I asked the system about these stats. It replied in its neutral, omnipresent tone:
"Average adult humans possess stats ranging from 5 to 7.
Trained warriors measure around 10 to 15.
The exceptional, the legends, reach stats of 25 to 30."
"So I was a genius. Trapped in a newborn's body. It was like being given the mind of a scholar and the limbs of a worm. A cruel joke—or a hidden advantage."
Then the system added one last thing, with something almost like irony:
"Strength and intelligence do not always coexist."
"I chuckled internally. No kidding. In my old world, I'd seen that divide too. Brutes who could lift cars but couldn't spell their own names. Intellectuals who could solve quantum equations but couldn't change a tire."
"But now? Now I had the chance to become something… else. Someone balanced. Someone dangerous."
Before I could dive deeper into that thought, I was interrupted.
The woman who'd been caring for me entered the room. This time, she wore a strange helmet—angular, etched with runes that glowed faintly. "Its meaning escaped me. Was it ceremonial? Functional? Or perhaps… sacred?"
She lifted me and the other baby beside me and carried us with practiced ease. Her footsteps were steady, graceful. Her arms—soft, but solid. I could feel the warmth of her through the thick cloth she wore.
"I studied her. Everything about her. The way she moved. The way her breath never faltered. There was strength in her silence. She wasn't just a nursemaid or servant. She was trained. A warrior of some kind."
As we left the room, I took in more of the building around us—its wooden frame, the hand-carved beams, the scent of smoke and crushed herbs. This was not Earth. This world breathed like a myth come to life.
We stopped. And there he was.
The man I had only glimpsed once before. Now fully visible.
"He stood like a monument to survival. Towering. Broad. Eyes like stone and thunder. Muscles like knotted cords beneath a cloak made of scale and leather. He looked like he'd hunted dragons. And maybe he had."
His beard was thick and wild, and like the woman, he wore a helmet—his adorned with horn-like protrusions and deep, old scratches. Battle-worn. Revered. Feared.
"I stared. In awe. In disbelief. In something close to instinctive reverence. This man… he wasn't just strong. He was someone. A figure out of legend."

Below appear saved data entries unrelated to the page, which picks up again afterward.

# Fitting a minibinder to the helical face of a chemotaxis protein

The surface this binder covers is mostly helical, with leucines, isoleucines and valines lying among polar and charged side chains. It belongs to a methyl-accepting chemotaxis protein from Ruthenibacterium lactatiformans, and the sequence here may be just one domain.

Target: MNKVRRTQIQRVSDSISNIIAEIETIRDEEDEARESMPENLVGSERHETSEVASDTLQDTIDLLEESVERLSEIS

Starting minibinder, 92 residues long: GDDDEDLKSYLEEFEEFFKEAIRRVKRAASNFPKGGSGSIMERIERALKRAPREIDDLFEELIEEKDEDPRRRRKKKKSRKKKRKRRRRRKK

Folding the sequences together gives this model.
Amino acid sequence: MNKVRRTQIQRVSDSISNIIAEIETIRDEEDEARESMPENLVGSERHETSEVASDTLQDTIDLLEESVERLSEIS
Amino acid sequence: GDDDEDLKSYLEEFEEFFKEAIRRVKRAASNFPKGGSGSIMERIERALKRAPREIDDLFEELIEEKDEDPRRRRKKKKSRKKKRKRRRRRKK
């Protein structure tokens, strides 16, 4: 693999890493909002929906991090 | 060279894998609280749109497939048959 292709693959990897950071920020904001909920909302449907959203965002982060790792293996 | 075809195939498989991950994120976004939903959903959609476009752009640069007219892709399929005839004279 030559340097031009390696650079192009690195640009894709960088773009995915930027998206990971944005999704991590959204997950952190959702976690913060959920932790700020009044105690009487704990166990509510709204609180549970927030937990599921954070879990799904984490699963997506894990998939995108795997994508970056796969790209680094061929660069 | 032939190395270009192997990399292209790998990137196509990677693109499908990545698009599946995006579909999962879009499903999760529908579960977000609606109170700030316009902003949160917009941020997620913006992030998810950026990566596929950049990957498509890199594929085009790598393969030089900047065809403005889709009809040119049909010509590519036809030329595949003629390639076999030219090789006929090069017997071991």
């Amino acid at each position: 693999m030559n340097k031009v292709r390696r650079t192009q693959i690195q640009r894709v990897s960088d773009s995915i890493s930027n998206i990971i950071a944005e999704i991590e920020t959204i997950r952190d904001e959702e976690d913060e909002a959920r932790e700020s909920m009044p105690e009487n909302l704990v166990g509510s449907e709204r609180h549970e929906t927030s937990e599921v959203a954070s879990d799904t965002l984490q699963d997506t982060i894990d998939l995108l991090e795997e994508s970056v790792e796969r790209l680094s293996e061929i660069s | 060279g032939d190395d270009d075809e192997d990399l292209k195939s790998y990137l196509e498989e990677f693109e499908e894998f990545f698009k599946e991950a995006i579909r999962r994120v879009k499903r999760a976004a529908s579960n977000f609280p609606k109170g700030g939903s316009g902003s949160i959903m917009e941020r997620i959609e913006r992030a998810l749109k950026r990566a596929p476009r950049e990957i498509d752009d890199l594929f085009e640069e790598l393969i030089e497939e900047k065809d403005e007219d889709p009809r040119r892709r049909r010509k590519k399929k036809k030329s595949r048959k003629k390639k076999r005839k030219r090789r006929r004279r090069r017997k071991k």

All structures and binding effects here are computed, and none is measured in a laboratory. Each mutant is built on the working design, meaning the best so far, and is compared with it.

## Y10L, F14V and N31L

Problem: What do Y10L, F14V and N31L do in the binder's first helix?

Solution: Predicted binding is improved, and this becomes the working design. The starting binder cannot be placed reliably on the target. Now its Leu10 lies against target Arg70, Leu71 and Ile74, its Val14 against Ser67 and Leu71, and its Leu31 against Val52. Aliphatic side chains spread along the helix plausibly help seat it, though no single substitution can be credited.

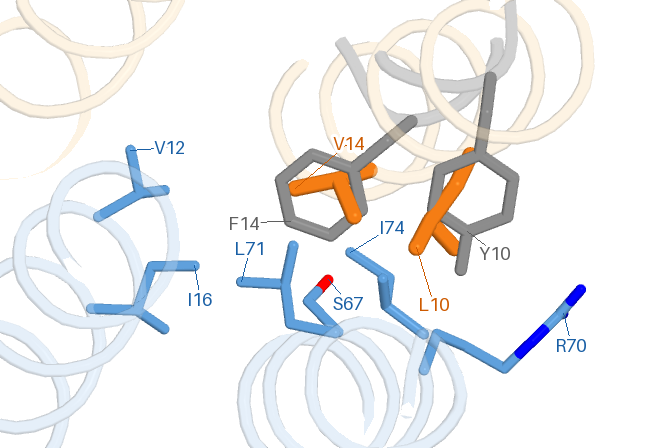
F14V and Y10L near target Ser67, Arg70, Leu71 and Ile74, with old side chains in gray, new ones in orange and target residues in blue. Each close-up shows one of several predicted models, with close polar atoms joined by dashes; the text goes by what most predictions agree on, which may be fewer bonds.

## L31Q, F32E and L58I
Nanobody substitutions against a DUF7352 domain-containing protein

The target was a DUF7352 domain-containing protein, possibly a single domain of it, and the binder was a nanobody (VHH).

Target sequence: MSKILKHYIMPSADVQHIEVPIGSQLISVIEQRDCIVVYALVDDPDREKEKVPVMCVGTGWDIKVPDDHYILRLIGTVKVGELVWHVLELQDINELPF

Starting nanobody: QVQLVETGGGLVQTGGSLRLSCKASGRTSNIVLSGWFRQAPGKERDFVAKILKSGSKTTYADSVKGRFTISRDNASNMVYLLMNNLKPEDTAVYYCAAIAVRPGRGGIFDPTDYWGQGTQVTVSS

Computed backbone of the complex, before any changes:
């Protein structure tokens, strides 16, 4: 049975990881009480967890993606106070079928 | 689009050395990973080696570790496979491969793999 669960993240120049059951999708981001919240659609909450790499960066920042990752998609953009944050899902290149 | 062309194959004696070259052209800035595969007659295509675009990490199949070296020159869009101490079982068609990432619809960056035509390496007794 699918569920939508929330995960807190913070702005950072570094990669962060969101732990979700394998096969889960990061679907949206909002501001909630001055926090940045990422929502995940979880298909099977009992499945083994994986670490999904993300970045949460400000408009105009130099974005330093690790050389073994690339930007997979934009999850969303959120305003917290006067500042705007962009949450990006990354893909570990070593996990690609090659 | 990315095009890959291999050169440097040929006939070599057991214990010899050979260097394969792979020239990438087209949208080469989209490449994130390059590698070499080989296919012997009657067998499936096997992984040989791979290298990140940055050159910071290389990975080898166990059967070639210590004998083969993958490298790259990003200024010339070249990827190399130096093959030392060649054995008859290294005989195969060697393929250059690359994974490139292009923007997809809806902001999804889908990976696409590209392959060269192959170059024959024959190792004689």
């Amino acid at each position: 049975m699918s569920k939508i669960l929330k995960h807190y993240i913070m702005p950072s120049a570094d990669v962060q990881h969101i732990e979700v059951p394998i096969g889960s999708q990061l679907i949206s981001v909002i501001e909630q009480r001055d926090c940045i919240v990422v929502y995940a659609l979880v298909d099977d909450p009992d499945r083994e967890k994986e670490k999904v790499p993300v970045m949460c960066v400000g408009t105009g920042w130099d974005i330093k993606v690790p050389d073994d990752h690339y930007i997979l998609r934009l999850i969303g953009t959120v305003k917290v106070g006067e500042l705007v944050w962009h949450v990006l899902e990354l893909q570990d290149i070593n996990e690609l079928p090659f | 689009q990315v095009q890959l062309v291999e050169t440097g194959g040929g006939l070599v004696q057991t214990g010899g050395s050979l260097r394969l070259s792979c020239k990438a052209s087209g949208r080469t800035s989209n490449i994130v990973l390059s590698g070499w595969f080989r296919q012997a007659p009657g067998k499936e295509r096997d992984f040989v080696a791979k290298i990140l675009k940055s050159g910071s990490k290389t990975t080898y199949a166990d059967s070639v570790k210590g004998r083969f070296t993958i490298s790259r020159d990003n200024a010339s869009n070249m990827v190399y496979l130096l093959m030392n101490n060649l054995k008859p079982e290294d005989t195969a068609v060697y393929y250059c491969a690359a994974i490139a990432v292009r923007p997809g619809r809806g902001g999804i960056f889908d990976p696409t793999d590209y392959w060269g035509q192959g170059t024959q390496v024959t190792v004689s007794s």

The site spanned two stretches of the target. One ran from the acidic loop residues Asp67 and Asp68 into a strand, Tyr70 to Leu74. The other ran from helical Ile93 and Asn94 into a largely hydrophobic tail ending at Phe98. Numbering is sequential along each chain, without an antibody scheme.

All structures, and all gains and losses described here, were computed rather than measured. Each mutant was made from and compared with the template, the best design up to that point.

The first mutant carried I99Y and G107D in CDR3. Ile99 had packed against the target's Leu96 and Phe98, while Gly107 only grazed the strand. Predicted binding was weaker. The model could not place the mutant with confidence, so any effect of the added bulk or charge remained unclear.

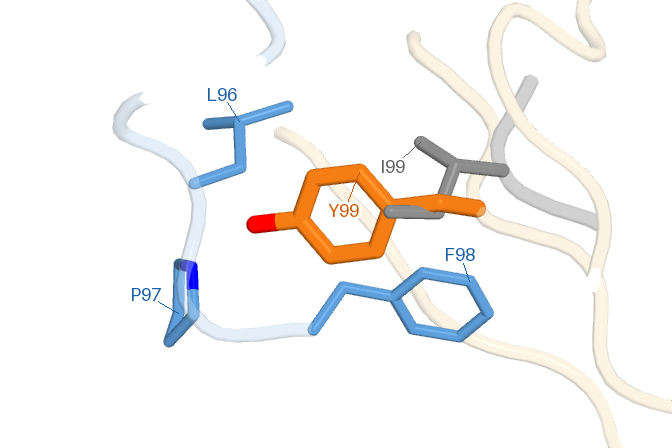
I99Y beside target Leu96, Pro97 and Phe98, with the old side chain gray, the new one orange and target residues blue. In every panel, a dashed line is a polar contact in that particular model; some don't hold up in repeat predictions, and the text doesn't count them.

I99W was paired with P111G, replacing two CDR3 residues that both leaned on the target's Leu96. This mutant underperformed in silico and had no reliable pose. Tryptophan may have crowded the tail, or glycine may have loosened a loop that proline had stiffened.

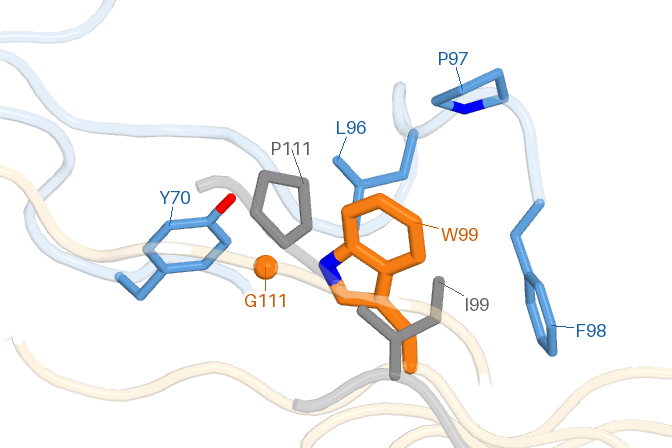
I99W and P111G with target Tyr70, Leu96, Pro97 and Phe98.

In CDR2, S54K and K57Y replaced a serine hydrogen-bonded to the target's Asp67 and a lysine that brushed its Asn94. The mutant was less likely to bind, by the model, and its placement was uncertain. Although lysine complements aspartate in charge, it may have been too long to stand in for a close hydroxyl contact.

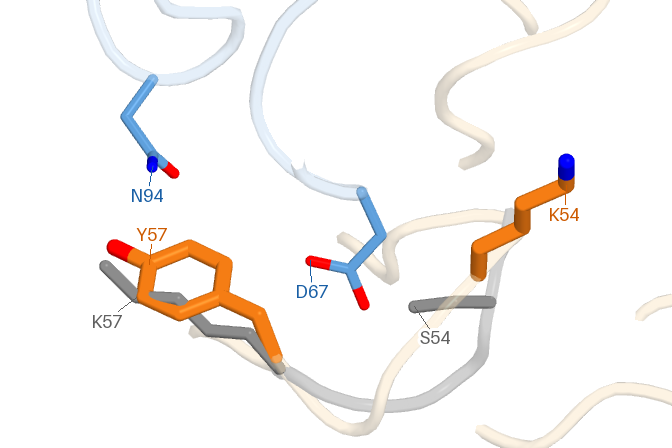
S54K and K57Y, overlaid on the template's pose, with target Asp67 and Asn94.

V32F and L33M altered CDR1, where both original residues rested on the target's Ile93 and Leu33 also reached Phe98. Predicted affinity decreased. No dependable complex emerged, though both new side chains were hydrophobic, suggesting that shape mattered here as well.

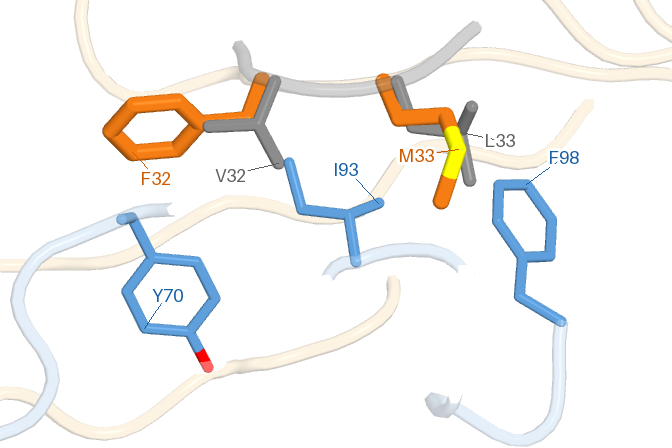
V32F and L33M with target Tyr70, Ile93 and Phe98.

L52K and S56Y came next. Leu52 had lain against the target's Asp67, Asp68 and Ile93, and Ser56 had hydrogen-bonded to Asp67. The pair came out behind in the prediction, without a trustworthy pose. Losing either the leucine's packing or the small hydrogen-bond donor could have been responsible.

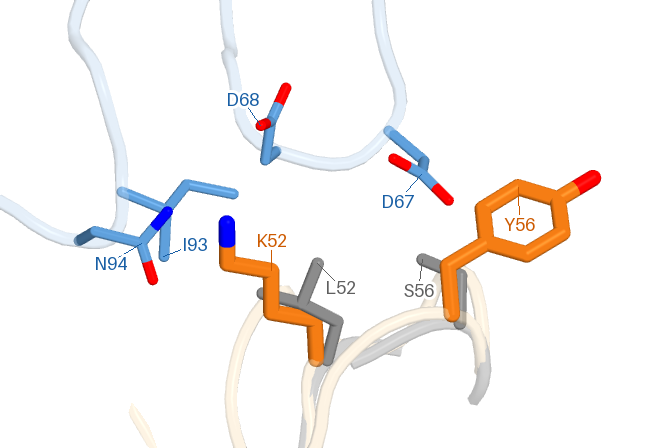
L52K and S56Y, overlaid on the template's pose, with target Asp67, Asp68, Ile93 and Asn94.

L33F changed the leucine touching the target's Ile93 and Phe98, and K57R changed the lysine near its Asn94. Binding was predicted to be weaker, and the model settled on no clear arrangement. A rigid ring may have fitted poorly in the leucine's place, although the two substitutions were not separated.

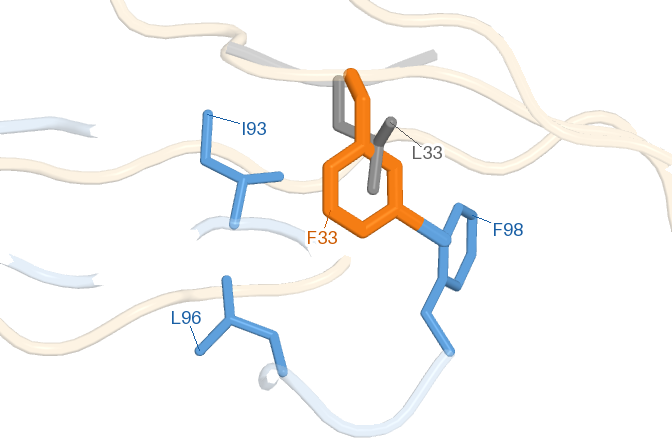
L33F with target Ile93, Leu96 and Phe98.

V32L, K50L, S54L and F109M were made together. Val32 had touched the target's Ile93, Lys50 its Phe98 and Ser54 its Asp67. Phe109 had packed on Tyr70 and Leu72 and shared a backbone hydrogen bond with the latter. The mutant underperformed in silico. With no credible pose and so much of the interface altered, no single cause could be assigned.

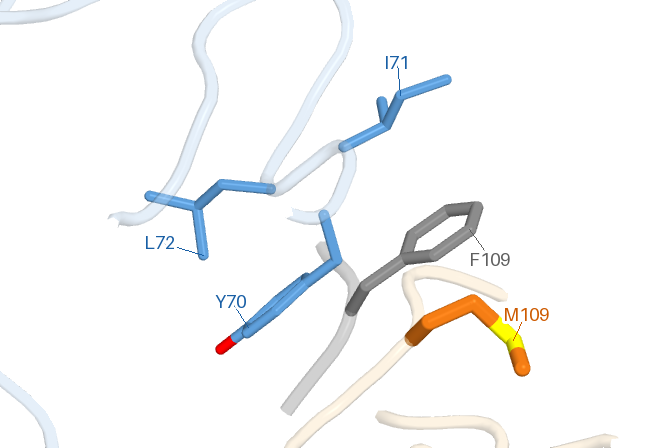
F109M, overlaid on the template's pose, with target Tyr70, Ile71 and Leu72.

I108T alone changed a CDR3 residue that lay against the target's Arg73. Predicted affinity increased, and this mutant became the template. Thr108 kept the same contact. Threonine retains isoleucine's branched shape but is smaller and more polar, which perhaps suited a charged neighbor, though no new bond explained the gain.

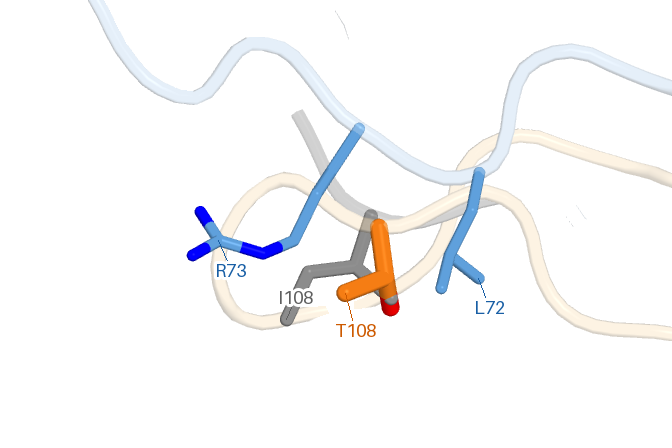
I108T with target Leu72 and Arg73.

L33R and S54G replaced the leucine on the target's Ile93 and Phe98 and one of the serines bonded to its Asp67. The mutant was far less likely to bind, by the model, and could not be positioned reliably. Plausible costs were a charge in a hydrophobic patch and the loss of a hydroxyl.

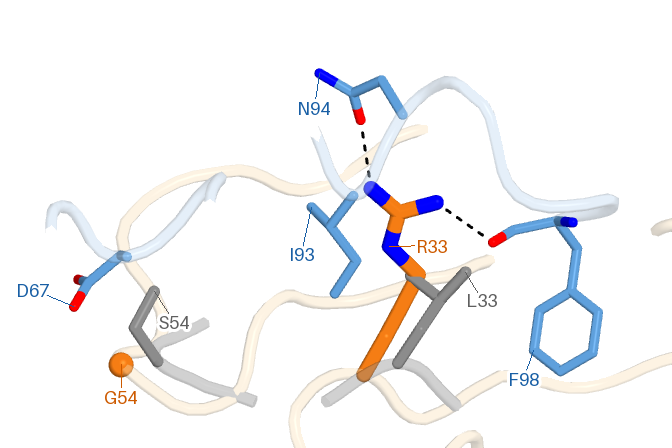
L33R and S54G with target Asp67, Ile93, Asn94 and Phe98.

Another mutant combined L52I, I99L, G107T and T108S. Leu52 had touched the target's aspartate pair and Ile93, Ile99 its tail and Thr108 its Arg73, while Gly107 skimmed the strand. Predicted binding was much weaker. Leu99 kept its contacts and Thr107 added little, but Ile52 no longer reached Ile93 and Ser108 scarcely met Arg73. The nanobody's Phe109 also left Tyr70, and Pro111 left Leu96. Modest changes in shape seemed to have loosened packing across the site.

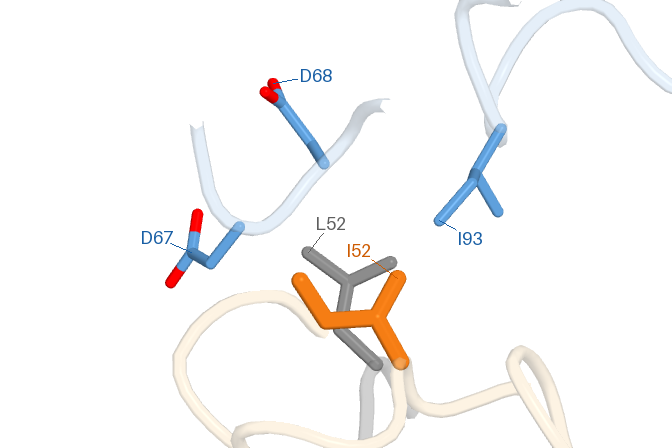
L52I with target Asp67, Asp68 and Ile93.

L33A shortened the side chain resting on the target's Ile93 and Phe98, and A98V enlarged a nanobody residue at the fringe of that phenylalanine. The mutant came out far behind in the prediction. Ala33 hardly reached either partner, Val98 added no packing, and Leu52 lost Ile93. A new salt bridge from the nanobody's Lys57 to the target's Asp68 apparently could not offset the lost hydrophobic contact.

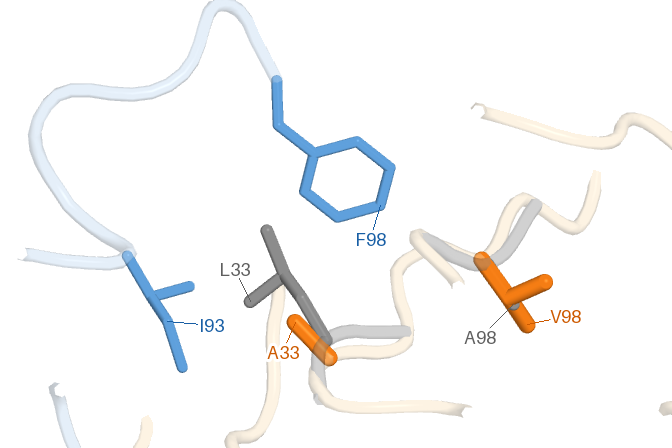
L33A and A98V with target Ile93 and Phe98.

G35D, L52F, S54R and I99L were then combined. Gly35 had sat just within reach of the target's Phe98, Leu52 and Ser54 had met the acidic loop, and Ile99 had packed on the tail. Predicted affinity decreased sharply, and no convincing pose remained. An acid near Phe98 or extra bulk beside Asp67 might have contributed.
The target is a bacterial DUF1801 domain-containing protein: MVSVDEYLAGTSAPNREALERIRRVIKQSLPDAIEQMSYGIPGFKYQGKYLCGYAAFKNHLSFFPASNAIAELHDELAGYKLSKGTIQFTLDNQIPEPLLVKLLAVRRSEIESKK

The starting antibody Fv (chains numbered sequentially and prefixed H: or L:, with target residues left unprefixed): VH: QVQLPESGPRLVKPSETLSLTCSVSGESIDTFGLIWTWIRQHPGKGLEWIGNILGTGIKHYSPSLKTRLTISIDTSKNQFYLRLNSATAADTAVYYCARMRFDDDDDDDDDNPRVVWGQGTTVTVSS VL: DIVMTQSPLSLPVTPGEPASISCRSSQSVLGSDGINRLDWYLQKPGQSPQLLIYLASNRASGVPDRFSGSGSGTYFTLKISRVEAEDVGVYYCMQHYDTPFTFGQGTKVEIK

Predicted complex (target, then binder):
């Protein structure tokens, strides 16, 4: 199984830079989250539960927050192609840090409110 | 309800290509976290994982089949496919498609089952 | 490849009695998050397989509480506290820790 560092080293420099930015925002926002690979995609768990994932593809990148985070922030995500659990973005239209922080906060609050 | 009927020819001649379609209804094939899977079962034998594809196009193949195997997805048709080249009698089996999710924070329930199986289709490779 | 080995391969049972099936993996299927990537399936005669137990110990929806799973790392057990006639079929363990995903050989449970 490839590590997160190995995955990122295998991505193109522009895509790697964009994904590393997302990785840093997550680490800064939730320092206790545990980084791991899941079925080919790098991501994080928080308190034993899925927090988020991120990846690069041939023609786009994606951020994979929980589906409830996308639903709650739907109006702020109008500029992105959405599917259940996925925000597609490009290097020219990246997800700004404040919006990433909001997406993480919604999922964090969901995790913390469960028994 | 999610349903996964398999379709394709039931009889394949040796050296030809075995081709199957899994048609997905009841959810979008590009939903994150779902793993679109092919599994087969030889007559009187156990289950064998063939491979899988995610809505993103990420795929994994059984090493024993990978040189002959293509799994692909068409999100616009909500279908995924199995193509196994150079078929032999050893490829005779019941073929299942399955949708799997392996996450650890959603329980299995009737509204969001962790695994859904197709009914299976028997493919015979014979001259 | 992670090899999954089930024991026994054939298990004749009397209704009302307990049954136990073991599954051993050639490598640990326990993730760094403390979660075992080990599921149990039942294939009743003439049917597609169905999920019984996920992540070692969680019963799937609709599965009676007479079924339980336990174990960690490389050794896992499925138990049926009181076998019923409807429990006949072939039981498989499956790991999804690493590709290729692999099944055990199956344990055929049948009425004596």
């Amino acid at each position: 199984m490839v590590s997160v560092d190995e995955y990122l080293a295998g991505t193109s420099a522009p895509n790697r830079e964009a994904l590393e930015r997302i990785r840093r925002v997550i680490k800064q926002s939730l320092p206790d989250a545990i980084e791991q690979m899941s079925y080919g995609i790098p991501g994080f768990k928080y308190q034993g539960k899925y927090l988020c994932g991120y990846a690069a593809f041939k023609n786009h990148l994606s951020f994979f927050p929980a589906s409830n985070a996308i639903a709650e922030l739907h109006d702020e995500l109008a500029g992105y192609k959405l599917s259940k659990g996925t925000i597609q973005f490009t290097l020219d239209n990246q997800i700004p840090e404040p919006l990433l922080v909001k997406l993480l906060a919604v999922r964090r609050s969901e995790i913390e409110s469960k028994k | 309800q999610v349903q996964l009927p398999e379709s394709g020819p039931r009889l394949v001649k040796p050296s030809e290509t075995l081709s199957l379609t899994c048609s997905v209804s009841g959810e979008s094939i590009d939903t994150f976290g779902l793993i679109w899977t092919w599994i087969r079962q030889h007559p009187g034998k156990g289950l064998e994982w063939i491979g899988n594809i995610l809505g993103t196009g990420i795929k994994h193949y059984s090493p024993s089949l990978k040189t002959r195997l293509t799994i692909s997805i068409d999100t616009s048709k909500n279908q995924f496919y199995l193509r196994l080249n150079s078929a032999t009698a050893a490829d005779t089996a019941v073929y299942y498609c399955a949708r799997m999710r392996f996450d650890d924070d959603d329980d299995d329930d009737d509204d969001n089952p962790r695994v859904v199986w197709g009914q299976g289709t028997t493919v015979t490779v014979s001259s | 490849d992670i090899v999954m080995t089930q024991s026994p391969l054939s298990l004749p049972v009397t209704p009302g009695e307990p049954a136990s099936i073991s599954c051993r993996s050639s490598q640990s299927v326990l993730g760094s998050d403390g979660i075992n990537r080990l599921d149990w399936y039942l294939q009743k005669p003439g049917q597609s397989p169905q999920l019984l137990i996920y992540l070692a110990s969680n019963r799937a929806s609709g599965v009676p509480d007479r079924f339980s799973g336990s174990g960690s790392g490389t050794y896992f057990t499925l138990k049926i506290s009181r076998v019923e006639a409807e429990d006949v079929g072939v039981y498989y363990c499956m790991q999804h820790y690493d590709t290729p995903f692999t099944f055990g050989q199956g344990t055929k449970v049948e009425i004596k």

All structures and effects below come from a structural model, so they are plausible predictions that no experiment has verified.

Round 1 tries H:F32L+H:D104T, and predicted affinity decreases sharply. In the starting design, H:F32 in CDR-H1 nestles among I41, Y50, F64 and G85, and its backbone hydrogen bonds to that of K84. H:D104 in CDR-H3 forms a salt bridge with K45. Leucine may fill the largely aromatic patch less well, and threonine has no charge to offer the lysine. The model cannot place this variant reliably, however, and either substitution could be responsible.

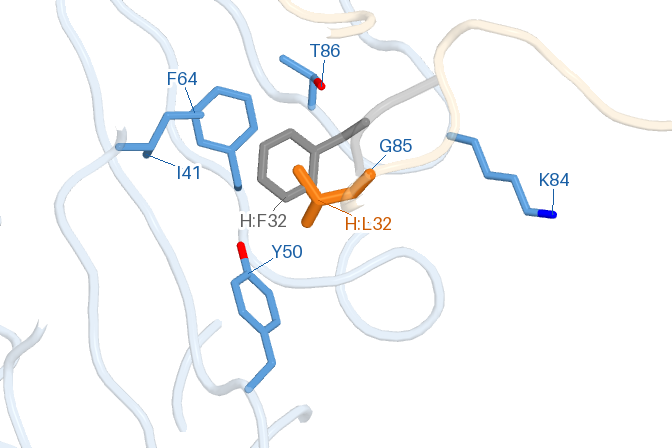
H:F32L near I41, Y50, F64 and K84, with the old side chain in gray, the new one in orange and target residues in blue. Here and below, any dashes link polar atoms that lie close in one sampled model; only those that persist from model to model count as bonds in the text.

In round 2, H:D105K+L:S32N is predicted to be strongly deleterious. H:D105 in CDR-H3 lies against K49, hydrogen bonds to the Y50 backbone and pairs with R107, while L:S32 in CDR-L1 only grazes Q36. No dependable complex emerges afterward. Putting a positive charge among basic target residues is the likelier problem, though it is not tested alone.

But the woman didn't hand me to him.
She walked past him. To a bed. A figure lay there, propped up with furs and pillows. She looked at me immediately.
Our eyes met.
And something inside me… cracked. Opened.
Warmth flooded my chest.
She was radiant despite the exhaustion. Her face was pale, but her expression glowed. Her eyes were soft. Her lips trembled into a smile.
She took me in one arm, and the other baby in the other.
Then, softly—like a song made just for our ears—she whispered, "My miracles…"
And it all clicked.
The man stepped forward and said, in a deep voice that rumbled like distant thunder, "Valka, you should rest. You just woke up."
She shook her head, her voice barely holding together. "That's exactly why, Stoic. I had to see them."
That name. Stoic.
And hers. Valka.
And then—everything aligned.
"She was my mother.
He was my father.
And the other child beside me… was my twin."
"In my past life, I'd been alone. Lost, After losing my family. Wandering through the days like a ghost with a heartbeat. But here… here I was held. Wanted. Loved."
I looked up at her again. Her hands were scarred. Her breath was shallow. But she held me like I was something sacred.
"I didn't mean to cry. But I did.
Through the tears, I smiled.
"This… this is my new family."
"And I will earn my place among them."